Sohn Josef (links) machte es Vater Sepp nach / AFP Photo

Vincent Kriechmayr blieb nach Zwischenbestzeit im Super-G nur Platz vier – erstmals kein ÖSV-Läufer auf dem Stockerl! / GEPA

Vincent Kriechmayr blieb nach Zwischenbestzeit im Super-G nur Platz vier – erstmals kein ÖSV-Läufer auf dem Stockerl! / GEPA

Wie einst der Vater, so nun der Sohn – die Ferstls

So hatten sich die Skifans den Abschied aus Kitzbühel nicht vorgestellt, doch für Österreichs Herren endete das Hahnenkamm-Wochenende 2019 ohne weiteren Podestplatz.

 

Vincent Kriechmayr blieb in einem spannenden Super-G „nur“ Rang vier. Der Oberösterreicher musste sich dem Deutschen Sieger Josef Ferstl um 0,15 Sekunden geschlagen geben. Ein Fehler am Hausberg kostete den Sieg, bei der Zwischenzeit hatte Kriechmayr noch 0,38 Sekunden Vorsprung.

 

Ferstl setzte sich mit der im Super-G unbeliebten Nummer eins vor dem Franzosen Johann Clarey (+0,08) und Abfahrtssieger Dominik Paris (+0,10) durch. Damit endete eine stolze Serie für den ÖSV – erstmals in der Geschichte des Super-G in Kitzbühel stand kein Österreicher am Podest.

 

Für Ferstl war es der zweite Sieg im Weltcup.
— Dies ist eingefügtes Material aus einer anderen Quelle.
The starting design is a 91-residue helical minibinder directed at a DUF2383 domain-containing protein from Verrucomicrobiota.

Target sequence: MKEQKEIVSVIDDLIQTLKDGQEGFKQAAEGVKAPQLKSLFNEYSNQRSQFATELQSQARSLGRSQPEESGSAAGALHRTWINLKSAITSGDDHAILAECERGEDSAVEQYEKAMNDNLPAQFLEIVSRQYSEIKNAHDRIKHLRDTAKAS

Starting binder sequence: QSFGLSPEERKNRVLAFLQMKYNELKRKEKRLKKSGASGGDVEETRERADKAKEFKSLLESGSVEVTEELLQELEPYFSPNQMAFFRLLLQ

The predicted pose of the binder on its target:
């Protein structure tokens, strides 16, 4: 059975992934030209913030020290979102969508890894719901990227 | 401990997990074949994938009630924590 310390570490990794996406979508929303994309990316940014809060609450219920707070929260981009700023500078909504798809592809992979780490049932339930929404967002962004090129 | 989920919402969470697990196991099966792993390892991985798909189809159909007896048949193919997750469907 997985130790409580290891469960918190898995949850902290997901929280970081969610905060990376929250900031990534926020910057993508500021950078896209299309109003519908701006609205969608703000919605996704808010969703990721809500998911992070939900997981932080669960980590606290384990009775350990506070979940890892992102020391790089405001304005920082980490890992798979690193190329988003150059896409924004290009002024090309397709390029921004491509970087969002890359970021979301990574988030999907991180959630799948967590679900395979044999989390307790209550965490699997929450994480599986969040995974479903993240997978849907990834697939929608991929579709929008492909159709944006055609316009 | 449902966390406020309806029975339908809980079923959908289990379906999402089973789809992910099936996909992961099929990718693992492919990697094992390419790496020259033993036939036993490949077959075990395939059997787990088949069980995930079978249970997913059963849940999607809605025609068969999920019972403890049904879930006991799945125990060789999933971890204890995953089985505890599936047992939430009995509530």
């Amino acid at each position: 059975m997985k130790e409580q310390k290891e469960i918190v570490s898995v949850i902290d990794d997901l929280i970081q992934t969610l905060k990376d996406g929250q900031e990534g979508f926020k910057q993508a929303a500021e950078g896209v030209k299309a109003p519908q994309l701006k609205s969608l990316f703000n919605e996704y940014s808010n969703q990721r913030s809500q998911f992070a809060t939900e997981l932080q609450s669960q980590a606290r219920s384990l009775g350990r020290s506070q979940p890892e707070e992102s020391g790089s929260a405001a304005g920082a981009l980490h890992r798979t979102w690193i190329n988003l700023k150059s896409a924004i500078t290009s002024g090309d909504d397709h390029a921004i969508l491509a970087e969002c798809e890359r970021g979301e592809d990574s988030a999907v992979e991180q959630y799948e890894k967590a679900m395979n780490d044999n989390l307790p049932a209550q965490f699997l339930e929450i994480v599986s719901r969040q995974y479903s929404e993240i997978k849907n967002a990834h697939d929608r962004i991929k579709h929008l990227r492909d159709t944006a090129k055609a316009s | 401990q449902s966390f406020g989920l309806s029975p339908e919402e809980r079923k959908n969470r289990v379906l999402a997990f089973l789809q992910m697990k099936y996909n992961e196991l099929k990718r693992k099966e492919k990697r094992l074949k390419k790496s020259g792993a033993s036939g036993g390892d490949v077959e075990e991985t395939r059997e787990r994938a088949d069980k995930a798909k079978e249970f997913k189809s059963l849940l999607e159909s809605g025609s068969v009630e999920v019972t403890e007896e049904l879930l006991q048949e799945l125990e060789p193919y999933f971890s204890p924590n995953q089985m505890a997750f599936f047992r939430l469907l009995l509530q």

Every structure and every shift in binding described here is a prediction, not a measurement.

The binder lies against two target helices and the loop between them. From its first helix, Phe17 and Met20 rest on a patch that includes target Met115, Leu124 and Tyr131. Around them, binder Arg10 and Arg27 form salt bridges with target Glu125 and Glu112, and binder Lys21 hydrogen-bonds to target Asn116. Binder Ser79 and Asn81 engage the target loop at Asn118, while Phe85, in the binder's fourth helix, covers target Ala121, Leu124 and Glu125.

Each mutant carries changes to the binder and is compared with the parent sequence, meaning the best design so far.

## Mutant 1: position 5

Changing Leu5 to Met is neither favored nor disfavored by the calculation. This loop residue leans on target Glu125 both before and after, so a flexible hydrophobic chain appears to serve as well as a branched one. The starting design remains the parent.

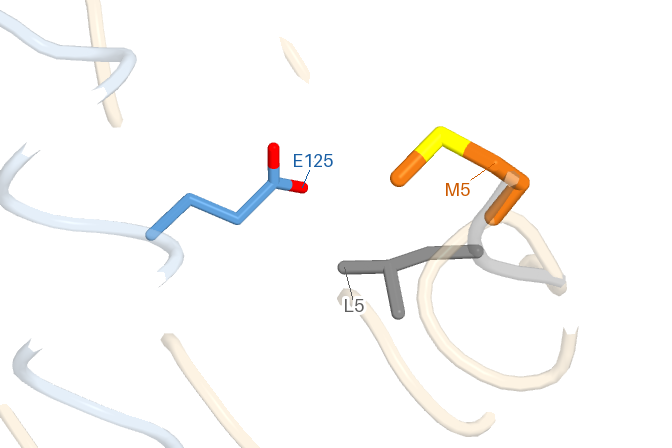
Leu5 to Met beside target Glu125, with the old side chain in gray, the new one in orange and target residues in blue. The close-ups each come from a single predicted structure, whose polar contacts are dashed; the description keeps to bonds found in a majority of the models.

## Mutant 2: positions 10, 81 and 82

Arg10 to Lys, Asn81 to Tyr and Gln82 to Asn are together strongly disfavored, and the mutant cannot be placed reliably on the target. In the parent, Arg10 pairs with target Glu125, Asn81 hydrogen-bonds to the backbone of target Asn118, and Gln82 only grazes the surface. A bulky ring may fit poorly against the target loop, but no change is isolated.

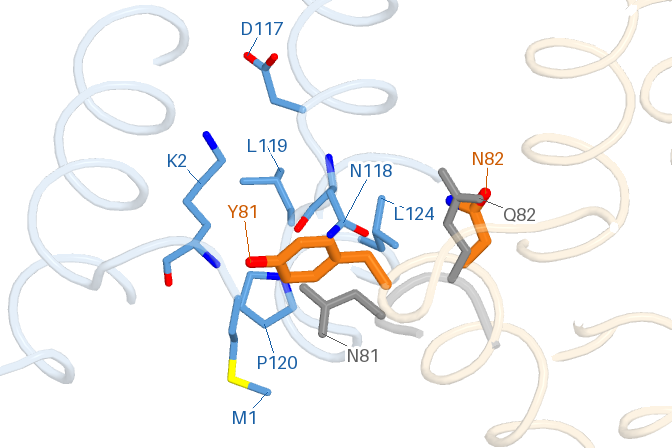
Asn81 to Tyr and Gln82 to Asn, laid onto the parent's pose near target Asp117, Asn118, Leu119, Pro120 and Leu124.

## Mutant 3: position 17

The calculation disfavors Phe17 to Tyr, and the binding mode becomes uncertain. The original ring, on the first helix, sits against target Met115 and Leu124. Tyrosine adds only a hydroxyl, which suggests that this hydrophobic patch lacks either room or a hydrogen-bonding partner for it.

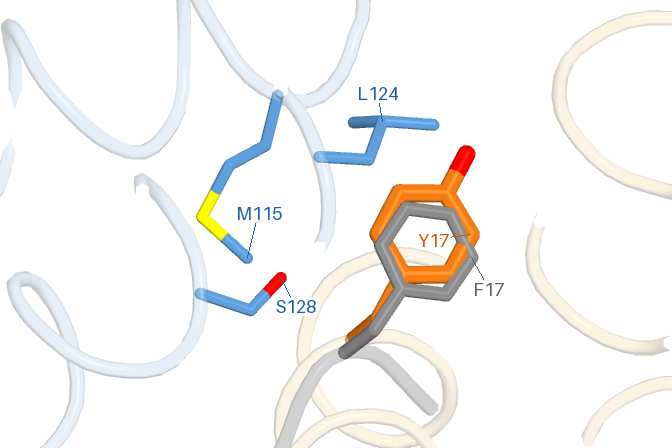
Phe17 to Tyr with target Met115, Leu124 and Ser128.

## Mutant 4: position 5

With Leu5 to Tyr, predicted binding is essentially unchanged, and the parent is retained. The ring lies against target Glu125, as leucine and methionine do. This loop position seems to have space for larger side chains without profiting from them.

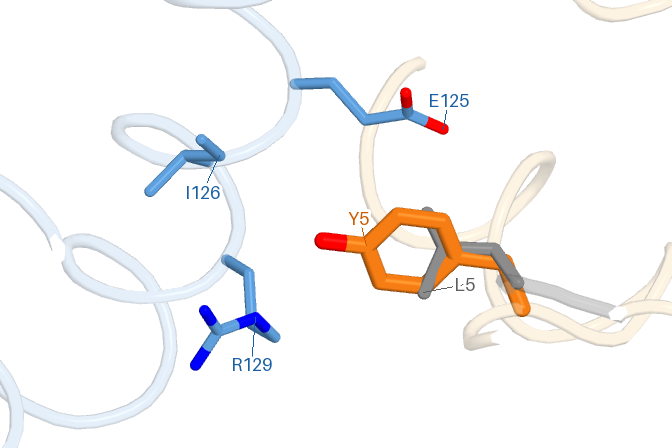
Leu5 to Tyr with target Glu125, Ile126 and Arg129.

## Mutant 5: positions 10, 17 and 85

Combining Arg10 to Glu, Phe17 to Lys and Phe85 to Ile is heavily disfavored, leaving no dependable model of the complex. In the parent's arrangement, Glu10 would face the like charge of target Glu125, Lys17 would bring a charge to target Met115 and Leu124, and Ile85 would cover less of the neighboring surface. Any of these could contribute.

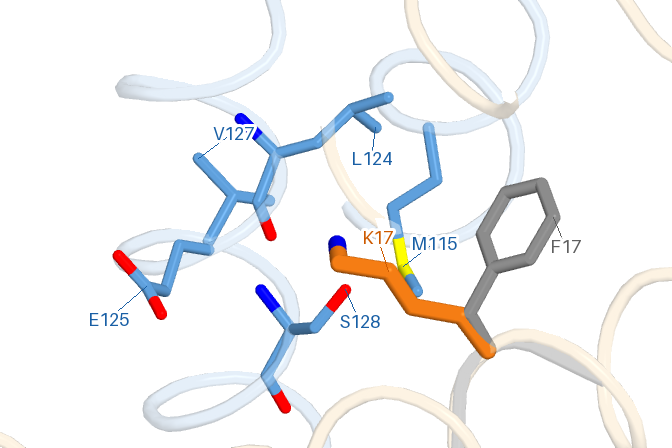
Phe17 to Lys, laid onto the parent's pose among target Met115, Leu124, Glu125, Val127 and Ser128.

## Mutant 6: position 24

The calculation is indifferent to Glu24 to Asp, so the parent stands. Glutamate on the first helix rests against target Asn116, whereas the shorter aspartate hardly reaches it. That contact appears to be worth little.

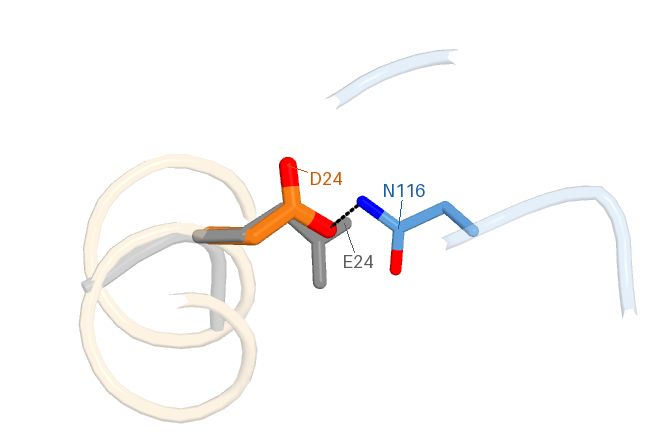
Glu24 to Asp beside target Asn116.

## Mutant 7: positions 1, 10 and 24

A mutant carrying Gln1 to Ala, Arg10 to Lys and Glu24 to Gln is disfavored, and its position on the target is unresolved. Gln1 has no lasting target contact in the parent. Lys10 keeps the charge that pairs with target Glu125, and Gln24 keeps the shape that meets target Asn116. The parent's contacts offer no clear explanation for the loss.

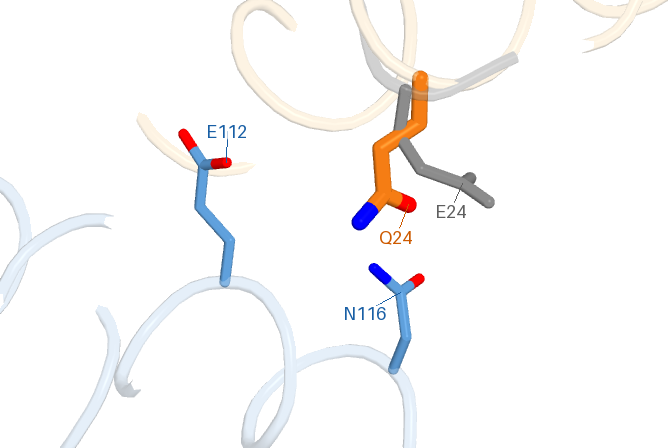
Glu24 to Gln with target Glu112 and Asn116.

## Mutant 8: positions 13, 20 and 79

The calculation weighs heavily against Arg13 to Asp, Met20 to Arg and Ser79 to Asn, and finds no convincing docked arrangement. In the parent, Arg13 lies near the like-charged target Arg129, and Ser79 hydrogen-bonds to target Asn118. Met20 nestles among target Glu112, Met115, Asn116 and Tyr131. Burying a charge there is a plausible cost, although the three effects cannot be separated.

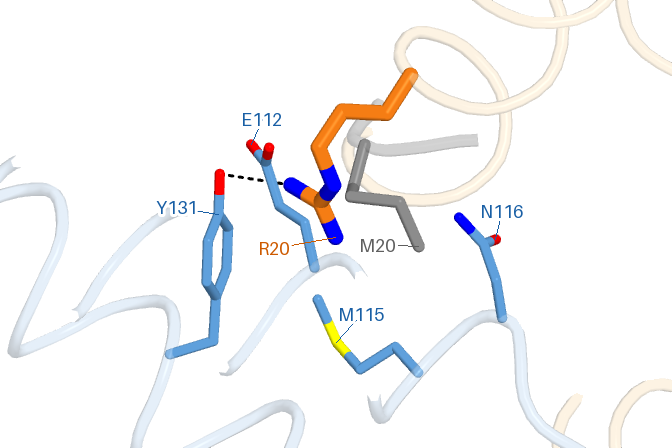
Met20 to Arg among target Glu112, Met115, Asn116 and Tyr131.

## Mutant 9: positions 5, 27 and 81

Seine Premiere feierte er 2017 in Gröden – ebenfalls im Super-G. Damals gewann der 31-Jährige mit Startnummer zwei.

 

„Die niedrigen Nummern scheinen mir zu liegen – zumindest im Super-G“, schmunzelte der Mann, dessen Vater Sepp 1978 und 1979 jeweils die Abfahrt gewonnen hatte und diesmal dem Sohn im Ziel die Daumen drückte.